ACTIVITY: Below are several entries. Transcribe exactly those lines that fall from the one with "Every structure and" through the one with "Helix 1 takes", end lines included.

DATASET RECORDS:
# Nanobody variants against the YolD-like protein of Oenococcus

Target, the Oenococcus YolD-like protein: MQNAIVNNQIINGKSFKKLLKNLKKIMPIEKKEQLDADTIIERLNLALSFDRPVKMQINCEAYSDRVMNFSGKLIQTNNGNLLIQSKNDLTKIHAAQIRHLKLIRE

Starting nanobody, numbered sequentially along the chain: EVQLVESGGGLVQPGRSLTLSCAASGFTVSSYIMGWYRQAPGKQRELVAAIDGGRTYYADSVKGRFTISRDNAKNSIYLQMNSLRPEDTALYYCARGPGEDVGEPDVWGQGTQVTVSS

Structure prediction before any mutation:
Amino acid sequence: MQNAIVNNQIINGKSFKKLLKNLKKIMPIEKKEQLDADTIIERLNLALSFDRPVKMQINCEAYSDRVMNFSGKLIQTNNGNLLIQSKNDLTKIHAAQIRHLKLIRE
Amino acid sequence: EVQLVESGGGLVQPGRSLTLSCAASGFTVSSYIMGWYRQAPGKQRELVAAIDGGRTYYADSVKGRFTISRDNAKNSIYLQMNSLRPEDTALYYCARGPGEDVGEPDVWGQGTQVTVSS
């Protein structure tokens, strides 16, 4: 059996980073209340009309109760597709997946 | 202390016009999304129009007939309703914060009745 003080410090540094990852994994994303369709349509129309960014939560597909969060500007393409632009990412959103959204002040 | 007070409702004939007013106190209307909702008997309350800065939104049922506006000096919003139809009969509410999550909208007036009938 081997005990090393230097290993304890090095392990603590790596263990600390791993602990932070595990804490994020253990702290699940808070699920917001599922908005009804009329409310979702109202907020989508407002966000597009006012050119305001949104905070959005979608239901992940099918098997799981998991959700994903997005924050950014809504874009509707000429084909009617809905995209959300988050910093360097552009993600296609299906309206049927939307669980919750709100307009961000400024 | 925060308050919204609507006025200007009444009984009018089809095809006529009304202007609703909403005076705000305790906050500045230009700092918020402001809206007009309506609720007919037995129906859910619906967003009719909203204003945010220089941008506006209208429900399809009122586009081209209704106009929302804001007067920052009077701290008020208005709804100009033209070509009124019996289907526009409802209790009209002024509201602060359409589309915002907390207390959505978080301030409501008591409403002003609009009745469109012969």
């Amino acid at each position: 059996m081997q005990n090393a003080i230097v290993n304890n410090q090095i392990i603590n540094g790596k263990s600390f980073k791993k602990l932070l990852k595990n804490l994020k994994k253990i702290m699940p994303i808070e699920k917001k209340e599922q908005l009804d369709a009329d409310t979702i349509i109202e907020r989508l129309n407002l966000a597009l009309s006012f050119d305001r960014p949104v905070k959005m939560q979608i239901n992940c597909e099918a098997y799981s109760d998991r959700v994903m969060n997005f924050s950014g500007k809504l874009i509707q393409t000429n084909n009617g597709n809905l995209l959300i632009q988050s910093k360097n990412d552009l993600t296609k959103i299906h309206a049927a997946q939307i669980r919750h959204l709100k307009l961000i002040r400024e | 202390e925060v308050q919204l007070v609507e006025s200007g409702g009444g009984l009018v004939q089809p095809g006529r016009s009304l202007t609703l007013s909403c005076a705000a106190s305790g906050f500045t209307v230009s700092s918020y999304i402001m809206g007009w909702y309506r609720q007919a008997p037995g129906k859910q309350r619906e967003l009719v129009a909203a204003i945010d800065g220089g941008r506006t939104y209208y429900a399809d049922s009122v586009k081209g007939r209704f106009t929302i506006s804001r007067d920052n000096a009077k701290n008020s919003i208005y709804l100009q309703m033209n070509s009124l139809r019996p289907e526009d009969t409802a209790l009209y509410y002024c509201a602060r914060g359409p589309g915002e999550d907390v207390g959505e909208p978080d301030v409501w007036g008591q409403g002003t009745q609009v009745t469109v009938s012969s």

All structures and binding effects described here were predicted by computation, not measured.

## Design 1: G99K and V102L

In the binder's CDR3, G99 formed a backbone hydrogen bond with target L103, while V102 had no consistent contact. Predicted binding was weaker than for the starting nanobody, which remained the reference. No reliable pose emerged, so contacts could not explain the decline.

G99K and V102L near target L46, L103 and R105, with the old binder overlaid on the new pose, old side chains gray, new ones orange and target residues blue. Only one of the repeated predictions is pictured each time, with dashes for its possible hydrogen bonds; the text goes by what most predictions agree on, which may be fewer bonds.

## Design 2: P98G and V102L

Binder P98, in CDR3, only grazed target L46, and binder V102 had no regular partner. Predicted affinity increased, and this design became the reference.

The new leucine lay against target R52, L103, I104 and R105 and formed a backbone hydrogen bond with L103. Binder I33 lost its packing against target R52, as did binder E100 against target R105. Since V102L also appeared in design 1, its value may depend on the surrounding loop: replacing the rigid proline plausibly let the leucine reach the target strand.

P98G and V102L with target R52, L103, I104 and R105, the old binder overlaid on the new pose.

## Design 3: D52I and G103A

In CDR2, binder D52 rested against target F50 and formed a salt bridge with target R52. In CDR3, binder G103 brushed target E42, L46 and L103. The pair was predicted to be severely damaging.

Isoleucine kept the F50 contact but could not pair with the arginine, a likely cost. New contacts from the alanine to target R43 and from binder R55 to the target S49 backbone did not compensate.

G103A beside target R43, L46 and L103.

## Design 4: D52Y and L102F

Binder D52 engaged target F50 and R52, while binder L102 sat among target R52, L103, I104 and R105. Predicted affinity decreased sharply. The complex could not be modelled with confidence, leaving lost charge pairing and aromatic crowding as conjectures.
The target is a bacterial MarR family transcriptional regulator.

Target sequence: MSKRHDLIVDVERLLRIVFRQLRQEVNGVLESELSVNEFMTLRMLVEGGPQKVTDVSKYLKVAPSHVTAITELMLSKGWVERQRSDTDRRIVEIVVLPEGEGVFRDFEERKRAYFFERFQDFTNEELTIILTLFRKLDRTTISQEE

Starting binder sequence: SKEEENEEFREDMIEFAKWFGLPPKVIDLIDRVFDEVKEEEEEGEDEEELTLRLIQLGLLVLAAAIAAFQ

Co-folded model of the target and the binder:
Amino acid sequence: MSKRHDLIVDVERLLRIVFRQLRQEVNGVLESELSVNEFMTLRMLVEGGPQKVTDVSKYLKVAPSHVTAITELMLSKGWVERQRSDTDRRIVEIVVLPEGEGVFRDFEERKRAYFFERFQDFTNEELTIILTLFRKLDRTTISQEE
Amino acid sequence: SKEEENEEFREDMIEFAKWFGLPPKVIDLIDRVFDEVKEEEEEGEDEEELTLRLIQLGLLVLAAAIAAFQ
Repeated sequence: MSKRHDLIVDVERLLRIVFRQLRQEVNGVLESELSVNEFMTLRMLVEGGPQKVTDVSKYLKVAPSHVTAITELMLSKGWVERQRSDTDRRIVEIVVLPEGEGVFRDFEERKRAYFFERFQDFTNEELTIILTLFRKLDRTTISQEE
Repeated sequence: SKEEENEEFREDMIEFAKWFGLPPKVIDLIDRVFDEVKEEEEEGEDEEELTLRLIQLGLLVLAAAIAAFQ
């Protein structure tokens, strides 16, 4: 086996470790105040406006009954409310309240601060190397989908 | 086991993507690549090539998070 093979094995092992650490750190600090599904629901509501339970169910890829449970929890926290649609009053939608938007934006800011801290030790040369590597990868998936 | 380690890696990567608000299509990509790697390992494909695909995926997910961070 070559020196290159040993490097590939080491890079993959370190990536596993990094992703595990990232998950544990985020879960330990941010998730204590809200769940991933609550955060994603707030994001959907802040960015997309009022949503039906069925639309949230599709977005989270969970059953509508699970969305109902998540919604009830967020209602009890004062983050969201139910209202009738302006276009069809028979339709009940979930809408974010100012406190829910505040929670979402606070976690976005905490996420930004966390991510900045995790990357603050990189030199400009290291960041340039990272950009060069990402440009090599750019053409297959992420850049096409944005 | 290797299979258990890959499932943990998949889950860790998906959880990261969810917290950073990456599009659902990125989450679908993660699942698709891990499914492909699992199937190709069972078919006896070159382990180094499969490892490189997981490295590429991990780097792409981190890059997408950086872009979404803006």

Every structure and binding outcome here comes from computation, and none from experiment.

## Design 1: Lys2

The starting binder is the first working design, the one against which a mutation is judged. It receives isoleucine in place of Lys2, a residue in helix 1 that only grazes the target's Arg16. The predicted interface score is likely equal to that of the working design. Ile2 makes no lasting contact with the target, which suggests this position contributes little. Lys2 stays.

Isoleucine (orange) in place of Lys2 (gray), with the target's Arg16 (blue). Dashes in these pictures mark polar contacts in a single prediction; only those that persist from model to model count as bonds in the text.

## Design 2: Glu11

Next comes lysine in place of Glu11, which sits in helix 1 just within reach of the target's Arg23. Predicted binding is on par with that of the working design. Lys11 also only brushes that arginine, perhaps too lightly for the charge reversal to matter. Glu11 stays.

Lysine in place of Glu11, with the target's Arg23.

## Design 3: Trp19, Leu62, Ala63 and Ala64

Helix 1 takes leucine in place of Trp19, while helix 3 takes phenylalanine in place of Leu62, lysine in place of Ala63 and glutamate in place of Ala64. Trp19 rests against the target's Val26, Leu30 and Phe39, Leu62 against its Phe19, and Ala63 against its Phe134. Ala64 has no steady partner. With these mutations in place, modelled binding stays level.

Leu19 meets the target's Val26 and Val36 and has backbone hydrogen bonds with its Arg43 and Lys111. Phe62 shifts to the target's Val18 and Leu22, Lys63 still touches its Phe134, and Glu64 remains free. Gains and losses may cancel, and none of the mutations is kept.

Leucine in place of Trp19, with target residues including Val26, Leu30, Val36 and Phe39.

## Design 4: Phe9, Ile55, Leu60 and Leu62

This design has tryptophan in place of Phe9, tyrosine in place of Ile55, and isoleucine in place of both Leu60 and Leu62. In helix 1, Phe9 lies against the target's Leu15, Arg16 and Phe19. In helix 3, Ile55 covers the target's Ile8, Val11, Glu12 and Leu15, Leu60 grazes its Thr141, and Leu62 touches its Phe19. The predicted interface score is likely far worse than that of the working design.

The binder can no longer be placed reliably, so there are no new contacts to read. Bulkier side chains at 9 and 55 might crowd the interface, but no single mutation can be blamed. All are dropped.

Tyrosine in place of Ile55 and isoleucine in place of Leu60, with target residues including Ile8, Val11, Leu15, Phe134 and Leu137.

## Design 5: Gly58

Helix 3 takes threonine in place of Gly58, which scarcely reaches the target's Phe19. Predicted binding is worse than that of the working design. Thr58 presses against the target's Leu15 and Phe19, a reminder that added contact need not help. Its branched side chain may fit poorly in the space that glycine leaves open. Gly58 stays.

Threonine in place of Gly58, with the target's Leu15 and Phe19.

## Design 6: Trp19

PROBLEM SOLUTION:
Every structure and binding outcome here comes from computation, and none from experiment.

## Design 1: Lys2

The starting binder is the first working design, the one against which a mutation is judged. It receives isoleucine in place of Lys2, a residue in helix 1 that only grazes the target's Arg16. The predicted interface score is likely equal to that of the working design. Ile2 makes no lasting contact with the target, which suggests this position contributes little. Lys2 stays.

Isoleucine (orange) in place of Lys2 (gray), with the target's Arg16 (blue). Dashes in these pictures mark polar contacts in a single prediction; only those that persist from model to model count as bonds in the text.

## Design 2: Glu11

Next comes lysine in place of Glu11, which sits in helix 1 just within reach of the target's Arg23. Predicted binding is on par with that of the working design. Lys11 also only brushes that arginine, perhaps too lightly for the charge reversal to matter. Glu11 stays.

Lysine in place of Glu11, with the target's Arg23.

## Design 3: Trp19, Leu62, Ala63 and Ala64

Helix 1 takes leucine in place of Trp19, while helix 3 takes phenylalanine in place of Leu62, lysine in place of Ala63 and glutamate in place of Ala64. Trp19 rests against the target's Val26, Leu30 and Phe39, Leu62 against its Phe19, and Ala63 against its Phe134. Ala64 has no steady partner. With these mutations in place, modelled binding stays level.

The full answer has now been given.